▸ **Your assignment**
Return the lines below in which the string "LexA" occurs.

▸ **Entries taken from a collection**
※
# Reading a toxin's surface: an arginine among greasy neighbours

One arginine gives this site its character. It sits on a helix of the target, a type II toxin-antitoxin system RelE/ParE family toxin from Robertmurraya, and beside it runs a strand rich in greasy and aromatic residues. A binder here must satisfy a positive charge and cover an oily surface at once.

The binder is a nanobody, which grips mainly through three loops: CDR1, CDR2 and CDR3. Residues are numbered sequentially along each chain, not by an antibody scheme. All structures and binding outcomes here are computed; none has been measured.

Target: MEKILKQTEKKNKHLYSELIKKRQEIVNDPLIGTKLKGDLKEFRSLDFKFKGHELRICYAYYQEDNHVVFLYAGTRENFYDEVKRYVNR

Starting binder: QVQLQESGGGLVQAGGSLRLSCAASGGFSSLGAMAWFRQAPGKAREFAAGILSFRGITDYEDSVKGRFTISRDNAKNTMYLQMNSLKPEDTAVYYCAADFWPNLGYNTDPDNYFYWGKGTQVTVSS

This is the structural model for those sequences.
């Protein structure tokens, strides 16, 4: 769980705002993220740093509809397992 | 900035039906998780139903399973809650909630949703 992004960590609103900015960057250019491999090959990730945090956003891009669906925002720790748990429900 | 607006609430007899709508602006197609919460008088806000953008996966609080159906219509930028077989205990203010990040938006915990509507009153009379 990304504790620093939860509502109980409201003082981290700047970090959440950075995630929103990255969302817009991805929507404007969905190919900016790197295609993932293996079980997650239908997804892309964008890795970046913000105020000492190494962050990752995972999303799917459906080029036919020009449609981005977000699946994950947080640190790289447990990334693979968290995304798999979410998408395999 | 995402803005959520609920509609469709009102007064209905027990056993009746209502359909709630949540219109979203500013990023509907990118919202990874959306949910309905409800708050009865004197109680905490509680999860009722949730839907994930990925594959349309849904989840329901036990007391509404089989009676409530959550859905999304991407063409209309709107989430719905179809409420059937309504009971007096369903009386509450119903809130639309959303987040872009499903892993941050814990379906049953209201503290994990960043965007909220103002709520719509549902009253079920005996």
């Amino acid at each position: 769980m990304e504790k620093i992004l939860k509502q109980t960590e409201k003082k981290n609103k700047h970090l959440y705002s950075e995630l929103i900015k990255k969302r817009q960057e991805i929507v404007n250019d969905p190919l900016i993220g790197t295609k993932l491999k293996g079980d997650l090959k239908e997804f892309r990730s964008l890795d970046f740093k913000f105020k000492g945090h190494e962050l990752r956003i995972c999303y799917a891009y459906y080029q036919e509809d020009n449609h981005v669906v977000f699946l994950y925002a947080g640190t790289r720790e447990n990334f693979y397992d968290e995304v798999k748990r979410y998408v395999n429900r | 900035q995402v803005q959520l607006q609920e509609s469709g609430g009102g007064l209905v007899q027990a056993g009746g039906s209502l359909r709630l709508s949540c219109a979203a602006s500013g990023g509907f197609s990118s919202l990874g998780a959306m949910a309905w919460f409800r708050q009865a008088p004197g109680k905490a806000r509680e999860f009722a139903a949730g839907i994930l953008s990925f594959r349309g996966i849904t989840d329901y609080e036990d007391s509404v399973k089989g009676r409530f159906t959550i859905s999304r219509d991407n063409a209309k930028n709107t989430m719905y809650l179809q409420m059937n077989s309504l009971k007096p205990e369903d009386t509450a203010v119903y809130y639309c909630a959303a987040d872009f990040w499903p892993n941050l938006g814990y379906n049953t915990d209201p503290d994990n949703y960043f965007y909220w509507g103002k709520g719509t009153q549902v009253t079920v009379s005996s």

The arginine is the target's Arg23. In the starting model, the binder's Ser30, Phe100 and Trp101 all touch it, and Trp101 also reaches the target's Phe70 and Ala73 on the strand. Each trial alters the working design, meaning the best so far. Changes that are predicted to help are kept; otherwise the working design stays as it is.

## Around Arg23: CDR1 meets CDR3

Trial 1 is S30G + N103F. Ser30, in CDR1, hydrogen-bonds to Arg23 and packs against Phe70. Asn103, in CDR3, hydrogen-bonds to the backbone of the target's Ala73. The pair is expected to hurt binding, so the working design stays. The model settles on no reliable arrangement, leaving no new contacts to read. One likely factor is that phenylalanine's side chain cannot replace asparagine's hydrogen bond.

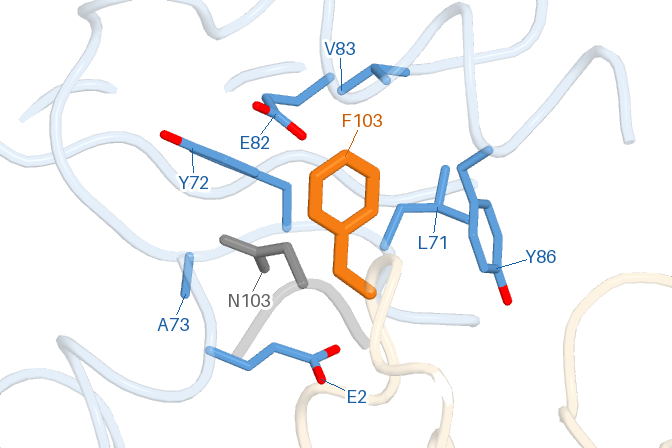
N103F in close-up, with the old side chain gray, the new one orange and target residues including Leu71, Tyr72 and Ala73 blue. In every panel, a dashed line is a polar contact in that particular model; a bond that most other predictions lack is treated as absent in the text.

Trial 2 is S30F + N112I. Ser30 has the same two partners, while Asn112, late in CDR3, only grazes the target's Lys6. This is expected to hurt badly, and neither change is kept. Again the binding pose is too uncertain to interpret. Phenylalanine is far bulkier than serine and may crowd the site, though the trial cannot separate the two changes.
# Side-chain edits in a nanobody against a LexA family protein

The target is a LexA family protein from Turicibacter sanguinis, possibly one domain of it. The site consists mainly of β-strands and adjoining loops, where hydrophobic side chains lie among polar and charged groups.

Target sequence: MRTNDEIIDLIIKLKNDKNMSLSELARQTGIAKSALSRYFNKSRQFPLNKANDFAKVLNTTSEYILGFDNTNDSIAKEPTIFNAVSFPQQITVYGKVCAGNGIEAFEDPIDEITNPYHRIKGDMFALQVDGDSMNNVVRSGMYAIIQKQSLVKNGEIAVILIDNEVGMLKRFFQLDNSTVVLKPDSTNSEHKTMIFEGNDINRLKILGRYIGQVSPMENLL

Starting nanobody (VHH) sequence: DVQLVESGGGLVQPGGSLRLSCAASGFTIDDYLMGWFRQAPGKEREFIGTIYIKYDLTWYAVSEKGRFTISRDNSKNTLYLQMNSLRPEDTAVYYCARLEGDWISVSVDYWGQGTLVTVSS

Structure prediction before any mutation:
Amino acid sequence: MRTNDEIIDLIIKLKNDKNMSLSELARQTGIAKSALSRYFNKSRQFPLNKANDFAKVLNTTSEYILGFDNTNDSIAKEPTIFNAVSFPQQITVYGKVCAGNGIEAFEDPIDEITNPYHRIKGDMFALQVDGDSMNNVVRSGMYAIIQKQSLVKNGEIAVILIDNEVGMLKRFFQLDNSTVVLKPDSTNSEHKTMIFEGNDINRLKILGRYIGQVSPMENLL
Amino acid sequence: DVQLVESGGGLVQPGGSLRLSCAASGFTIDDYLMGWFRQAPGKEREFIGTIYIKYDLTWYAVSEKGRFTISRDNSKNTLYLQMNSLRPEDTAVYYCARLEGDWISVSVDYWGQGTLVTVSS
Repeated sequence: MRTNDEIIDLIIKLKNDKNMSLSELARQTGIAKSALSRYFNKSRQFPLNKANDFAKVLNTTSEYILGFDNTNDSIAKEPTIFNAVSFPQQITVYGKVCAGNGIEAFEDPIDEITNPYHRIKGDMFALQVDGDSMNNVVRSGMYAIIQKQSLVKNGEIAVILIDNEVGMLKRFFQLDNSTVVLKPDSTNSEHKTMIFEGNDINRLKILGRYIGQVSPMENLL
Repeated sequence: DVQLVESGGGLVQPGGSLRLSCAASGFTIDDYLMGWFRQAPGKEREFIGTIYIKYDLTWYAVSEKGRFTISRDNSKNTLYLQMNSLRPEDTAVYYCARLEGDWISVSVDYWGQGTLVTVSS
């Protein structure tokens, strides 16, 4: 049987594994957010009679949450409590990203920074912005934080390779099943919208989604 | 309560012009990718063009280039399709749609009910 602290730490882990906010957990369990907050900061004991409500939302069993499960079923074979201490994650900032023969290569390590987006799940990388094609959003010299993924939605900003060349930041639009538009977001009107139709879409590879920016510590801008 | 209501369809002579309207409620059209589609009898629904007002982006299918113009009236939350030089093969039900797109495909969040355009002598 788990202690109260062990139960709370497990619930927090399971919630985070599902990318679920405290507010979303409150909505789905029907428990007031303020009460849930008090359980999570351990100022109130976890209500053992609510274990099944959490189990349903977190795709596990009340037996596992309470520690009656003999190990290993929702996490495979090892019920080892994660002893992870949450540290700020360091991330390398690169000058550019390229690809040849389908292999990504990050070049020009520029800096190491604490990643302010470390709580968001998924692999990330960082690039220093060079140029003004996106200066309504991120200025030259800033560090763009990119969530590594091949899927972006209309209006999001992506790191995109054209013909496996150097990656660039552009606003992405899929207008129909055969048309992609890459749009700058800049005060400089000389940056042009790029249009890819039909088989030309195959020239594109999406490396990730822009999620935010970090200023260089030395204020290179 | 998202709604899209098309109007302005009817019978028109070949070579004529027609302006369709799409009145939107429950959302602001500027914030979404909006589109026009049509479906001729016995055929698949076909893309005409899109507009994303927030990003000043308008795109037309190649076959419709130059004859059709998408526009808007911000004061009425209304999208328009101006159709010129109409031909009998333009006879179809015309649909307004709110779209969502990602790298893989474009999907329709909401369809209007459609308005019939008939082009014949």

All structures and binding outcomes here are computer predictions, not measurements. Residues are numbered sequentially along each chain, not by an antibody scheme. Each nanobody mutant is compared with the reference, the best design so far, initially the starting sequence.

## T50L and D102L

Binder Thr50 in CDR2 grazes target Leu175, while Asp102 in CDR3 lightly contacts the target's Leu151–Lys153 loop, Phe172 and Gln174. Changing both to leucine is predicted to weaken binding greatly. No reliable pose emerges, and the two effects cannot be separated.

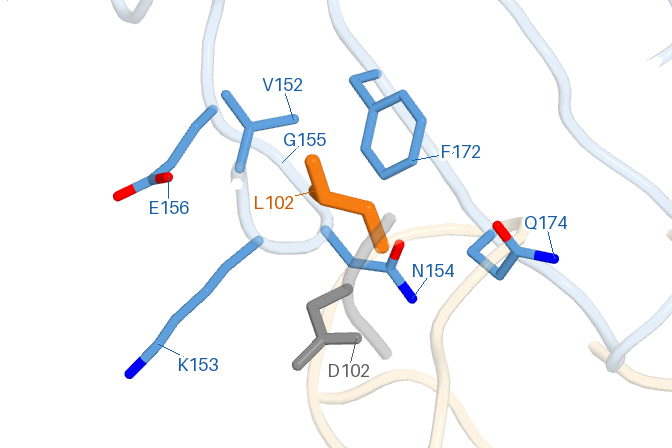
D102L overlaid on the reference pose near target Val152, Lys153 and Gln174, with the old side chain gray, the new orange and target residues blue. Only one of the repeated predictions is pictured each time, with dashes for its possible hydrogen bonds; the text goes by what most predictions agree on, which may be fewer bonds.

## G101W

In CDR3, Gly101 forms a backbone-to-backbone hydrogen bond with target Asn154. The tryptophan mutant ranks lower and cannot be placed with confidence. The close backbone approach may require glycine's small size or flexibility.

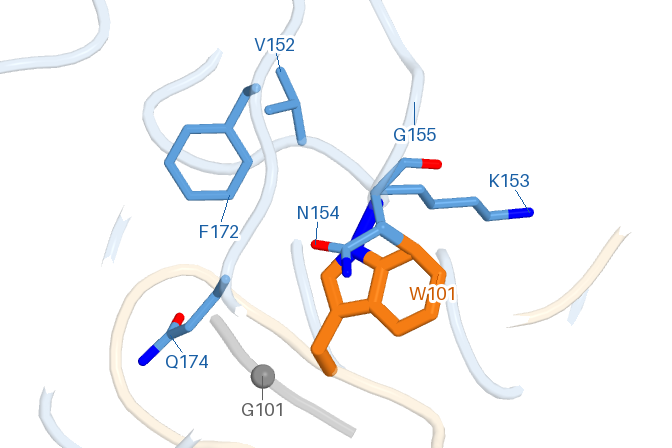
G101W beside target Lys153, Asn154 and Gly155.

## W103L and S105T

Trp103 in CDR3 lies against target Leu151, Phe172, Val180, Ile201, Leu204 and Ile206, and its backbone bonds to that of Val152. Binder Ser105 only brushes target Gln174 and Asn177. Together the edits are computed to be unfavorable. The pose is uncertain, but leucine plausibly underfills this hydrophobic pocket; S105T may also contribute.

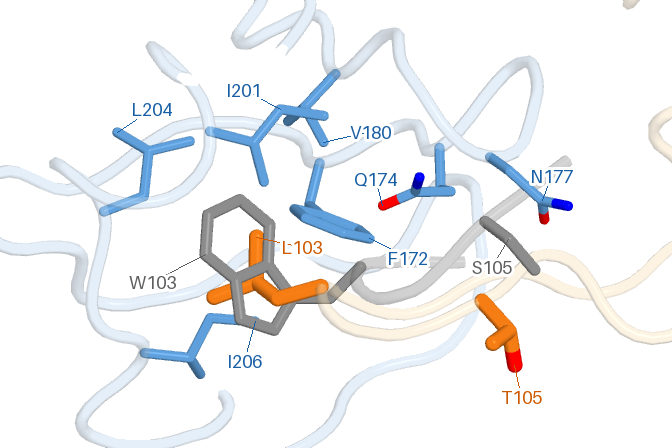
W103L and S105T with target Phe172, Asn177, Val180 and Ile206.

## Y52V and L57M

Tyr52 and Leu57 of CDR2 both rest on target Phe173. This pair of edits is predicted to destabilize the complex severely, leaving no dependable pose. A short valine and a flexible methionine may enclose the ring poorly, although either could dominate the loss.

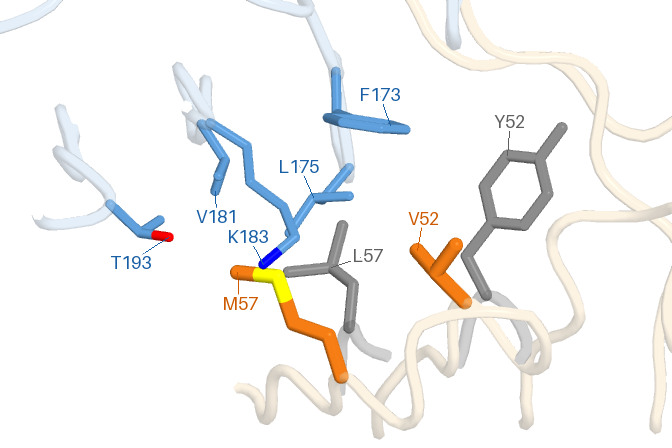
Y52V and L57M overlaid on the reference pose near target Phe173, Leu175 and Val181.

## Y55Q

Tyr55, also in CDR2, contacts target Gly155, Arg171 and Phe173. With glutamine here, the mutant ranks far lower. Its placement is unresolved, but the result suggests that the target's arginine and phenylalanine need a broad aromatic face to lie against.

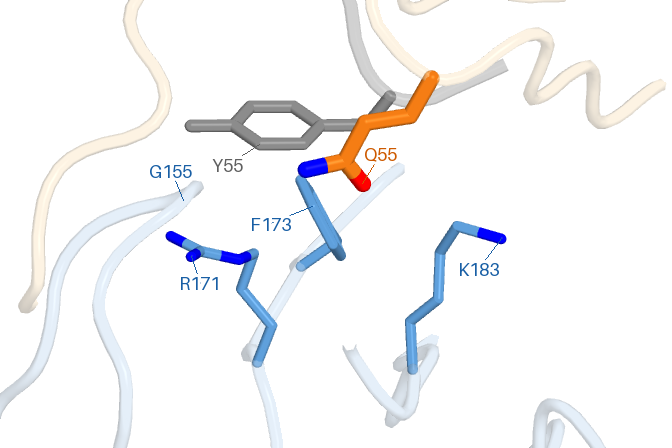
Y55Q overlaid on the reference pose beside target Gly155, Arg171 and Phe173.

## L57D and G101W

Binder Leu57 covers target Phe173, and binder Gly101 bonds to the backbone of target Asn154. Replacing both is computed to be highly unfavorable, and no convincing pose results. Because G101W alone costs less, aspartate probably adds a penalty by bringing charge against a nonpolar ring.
※
▸ **Result for this exercise**
# Side-chain edits in a nanobody against a LexA family protein
The target is a LexA family protein from Turicibacter sanguinis, possibly one domain of it. The site consists mainly of β-strands and adjoining loops, where hydrophobic side chains lie among polar and charged groups.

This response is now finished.